Mientras Grondona construía estructuras, Tapia las desmorona; mientras Grondona imponía un régimen respetado, Tapia disfraza la mediocridad con excusas y promesas vacías, dejando que la pasión del fútbol argentino se estrelle contra los muros de su ineptitud. La diferencia es abismal: Julio ganaba por goleada moral y administrativa; Tapia solo acumula excusas, frustraciones y un reino de ciegos y cómplices.
Bajo su mandato, cada decisión arbitral, cada informe contradictorio y cada suspensión injustificada son piezas de un engranaje podrido que castiga al que juega limpio, premia al oportunista y convierte la cancha en escenario donde la justicia es un mito y la transparencia, un lujo inexistente. La autoridad, que debería proteger el juego y la pasión del pueblo, se convierte en amenaza; la estructura que debería garantizar reglas claras se transforma en teatro de improvisación; y los clubes, jugadores y hinchas quedan a merced de la arbitrariedad, pagando un precio que nadie debería afrontar.
Celebrar un triunfo externo mientras se ignoran los atropellos internos es cruel y doloroso: cada penal no cobrado, cada expulsión discutible, cada suspensión arbitraria recuerda que la AFA está enferma, que la gloria es superficial y que el costo moral lo pagan quienes más aman este deporte. La paradoja es brutal: un campeonato que no refleja nuestra esencia interna y un sistema administrativo que permite que la injusticia se convierta en norma.
Epílogo: La pregunta que quema y que nadie responde
¿Hasta cuándo será al revés? ¿Cuándo veremos una AFA que privilegie la equidad, la justicia y la transparencia por encima de los intereses personales, la improvisación y la mediocridad administrativa?

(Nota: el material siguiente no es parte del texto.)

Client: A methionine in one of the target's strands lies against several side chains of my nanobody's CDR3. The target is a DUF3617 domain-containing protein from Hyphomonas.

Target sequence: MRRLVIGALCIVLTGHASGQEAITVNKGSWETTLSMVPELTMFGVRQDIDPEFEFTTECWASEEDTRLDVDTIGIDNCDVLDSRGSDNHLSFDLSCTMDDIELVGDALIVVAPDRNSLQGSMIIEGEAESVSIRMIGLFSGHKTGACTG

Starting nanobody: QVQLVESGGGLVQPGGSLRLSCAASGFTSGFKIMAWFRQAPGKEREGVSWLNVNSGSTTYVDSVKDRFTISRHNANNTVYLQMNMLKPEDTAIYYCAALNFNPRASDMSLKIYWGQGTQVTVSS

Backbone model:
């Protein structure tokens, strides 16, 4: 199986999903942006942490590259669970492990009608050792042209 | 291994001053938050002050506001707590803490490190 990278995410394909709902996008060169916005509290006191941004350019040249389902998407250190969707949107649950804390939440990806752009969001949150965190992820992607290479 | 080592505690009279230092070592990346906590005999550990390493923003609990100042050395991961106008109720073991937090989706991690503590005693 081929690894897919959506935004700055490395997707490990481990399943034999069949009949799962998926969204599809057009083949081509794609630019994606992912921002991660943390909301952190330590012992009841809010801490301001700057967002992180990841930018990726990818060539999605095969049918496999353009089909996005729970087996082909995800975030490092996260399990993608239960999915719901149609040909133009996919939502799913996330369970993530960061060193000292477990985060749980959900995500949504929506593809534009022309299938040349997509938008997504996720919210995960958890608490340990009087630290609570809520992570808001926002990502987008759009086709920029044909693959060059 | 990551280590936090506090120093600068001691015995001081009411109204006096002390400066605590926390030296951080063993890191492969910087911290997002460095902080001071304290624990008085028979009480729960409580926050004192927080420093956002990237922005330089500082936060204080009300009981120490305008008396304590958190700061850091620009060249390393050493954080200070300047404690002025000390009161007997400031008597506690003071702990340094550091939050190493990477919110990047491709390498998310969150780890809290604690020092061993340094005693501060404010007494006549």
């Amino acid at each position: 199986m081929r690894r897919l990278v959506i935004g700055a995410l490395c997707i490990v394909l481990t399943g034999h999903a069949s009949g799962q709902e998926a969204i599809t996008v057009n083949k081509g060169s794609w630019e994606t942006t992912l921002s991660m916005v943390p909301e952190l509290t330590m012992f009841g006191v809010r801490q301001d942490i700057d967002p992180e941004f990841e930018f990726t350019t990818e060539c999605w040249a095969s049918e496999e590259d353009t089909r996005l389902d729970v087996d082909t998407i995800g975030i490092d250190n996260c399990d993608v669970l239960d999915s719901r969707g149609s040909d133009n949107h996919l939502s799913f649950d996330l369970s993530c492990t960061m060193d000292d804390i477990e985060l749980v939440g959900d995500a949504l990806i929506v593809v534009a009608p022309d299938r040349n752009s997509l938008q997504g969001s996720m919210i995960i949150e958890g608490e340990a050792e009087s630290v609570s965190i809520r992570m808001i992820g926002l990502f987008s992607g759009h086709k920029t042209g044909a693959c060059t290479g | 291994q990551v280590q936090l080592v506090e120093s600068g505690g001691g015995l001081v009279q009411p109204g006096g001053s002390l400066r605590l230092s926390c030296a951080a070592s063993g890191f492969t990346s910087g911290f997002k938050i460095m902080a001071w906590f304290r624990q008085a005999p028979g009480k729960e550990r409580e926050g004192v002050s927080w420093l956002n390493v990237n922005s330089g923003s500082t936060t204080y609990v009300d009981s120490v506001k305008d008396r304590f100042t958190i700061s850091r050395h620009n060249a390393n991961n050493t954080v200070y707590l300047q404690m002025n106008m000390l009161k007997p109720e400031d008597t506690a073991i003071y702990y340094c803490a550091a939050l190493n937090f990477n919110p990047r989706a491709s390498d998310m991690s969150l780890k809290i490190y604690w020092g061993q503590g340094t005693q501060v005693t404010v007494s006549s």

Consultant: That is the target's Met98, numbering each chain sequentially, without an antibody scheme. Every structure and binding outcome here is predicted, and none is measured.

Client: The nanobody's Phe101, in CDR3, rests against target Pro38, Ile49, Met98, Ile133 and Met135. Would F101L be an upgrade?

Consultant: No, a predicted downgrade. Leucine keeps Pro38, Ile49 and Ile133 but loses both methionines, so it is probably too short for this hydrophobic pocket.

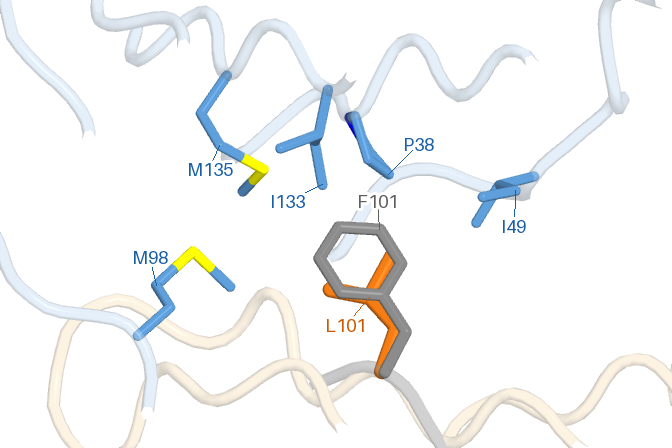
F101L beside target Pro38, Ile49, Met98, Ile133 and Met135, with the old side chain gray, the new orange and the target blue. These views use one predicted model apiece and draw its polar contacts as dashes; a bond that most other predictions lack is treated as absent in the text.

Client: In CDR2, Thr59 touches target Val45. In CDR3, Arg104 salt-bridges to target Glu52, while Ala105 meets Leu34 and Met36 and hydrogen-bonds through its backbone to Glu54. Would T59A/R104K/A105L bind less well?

Mientras Tapia siga al mando, la AFA seguirá siendo un reino de ciegos y cómplices, y la pasión por el fútbol argentino continuará sobreviviendo entre frustración e indignación.
Que la memoria del fútbol nos reclame honestidad, que los clubes exijan justicia, que los árbitros actúen con profesionalismo y que la pasión siga viva.
Porque algún día, tal como dice Copani, tendrá que ser al revés: justicia para quienes juegan limpio, transparencia para quienes dirigen, gloria verdadera para quienes la merecen y una AFA que deje de ser teatro de improvisación y mediocridad.
Mientras eso no ocurra, seguimos pagando dos platos rotos: uno por la arrogancia y la improvisación de la dirigencia; otro por una gloria que no honra la ética ni representa la esencia del fútbol argentino.